My mother told me this left her feeling “helpless”. She lives nearby and has jumped in before when we’ve found ourselves in tight spots. She knew that the situation we were faced with was going to be extremely difficult for me to manage. Unlike Cummings I have some fairly serious physical challenges, the result of a life-threatening road accident, not to mention type 1 diabetes, the result of a funky immune system that ate my insulin producing cells when I was two.

What my wife’s illness underlined to me was just how much my she does around house; all the things that my battered body makes impossible, very difficult, or just plain dangerous for me to do. There were points where I nearly came a cropper through falls. But I’ve dealt with bruises before, and we kept on.

Until the virus hit me.

At that point there were two of us who could barely move. My wife was on the verge of hospitalisation, having tried to get up and help (the GP called back three times on that horrible day which will forever be etched into my memory).

Yet still we stuck to the guidelines with the religiosity of cultists. We improvised. We used the microwave, boxes of cereal, calls to Pizza Hut.

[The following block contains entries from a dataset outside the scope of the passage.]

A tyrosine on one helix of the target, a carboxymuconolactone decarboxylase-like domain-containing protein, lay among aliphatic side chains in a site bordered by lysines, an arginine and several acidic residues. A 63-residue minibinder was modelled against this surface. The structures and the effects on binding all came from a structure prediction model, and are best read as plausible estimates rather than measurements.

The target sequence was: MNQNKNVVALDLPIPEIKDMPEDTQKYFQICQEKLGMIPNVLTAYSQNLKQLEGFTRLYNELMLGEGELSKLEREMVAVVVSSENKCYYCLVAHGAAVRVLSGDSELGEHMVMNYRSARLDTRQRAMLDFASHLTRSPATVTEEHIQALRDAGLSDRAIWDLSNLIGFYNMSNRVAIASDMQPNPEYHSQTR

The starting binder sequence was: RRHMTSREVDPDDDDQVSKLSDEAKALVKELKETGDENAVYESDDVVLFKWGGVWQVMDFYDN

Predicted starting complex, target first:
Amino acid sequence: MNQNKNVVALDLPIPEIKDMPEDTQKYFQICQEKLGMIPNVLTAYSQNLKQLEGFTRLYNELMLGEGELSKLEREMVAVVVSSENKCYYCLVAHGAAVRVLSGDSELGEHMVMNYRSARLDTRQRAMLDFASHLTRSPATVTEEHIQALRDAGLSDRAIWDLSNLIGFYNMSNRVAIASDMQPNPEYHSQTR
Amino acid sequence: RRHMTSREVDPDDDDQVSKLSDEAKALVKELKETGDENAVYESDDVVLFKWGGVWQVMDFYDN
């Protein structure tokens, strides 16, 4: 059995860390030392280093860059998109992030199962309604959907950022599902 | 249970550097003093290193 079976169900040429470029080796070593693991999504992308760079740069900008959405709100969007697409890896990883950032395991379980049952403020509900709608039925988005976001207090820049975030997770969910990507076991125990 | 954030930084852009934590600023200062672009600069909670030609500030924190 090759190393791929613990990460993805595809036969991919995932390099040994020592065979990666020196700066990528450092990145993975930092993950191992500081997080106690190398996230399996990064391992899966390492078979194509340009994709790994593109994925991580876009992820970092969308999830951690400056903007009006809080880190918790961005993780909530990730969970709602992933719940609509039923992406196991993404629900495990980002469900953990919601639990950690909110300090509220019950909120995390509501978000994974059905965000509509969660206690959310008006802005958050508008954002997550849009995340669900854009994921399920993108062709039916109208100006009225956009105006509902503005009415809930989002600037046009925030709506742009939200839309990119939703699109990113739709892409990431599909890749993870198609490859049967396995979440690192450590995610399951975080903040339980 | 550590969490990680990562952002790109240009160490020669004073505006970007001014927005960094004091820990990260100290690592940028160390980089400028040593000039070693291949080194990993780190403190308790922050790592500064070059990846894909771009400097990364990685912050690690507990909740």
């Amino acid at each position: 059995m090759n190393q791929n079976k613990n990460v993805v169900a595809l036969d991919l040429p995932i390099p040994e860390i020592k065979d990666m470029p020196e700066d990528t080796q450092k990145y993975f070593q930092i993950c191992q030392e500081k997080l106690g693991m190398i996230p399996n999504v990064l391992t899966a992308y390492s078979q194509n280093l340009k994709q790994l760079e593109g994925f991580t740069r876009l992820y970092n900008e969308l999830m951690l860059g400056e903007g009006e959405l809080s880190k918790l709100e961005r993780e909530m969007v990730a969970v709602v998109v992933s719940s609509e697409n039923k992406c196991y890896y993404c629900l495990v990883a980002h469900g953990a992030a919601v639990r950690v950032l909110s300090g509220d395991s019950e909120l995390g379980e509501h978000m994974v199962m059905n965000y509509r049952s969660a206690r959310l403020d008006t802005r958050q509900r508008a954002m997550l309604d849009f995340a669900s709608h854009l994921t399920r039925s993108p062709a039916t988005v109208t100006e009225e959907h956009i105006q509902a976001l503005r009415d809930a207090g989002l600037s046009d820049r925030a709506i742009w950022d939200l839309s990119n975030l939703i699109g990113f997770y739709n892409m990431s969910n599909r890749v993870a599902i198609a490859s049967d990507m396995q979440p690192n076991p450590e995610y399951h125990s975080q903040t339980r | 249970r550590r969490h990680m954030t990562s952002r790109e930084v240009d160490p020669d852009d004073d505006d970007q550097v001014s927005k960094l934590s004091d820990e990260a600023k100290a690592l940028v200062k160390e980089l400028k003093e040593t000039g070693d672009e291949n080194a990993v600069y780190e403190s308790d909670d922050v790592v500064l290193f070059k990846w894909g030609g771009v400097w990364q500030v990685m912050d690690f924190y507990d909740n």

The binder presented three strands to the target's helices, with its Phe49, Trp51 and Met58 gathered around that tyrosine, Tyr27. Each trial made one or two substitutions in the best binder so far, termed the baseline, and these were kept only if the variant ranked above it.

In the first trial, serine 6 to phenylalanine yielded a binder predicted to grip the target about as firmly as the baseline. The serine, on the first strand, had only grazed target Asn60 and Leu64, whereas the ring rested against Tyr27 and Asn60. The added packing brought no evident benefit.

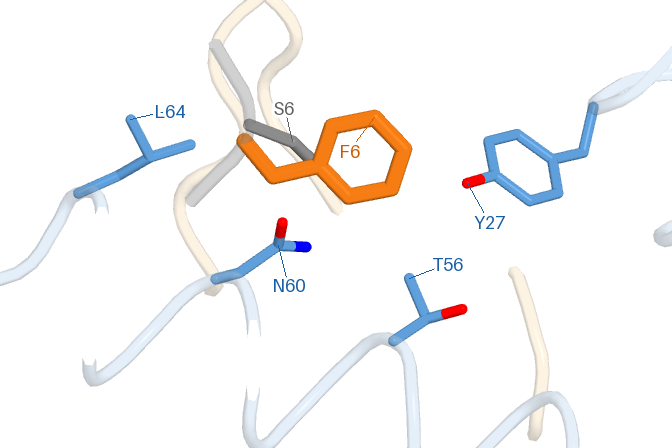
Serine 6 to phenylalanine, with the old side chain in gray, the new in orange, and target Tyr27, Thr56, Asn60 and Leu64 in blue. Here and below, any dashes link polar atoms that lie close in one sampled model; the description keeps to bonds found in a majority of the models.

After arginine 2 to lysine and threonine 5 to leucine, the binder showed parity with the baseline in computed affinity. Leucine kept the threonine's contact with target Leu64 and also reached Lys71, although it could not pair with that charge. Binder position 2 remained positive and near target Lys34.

This does not make us special. Our story is not unique, nor even unusual. There are people who have had to cope with situations similar to ours while in small flats, even temporary accommodation. There are people who’ve endured worse. There are people who’ve had relatives die without the chance to say goodbye.

You’ll probably have seen some of their stories.

And yet, like us, their instinct as parents, as relatives, or simply as human beings, was to obey the rules because they were aware, as we were, that if they didn’t more people would die. So to do anything else would have been unthinkable.

That word ‘unthinkable’. It’s is one that’s being used a lot right now. Johnson and Cummings, and the people in the distant, sneering, elite circles they inhabit, regularly do things that fall squarely in that category.

Cummings’ actions, and Johnson’s in defending him, are, however, so incredibly, amazingly, monstrously unthinkable that they’ve actually managed to do something that looked all but impossible. They’ve created a consensus in a country the two men deliberately set about dividing.

To be fair, it was already becoming joined in sadness. But thanks to their disgusting hypocrisy it’s now also, with the exception of a few trolls, toadying ministers, and leader writers for The Times, united in contempt.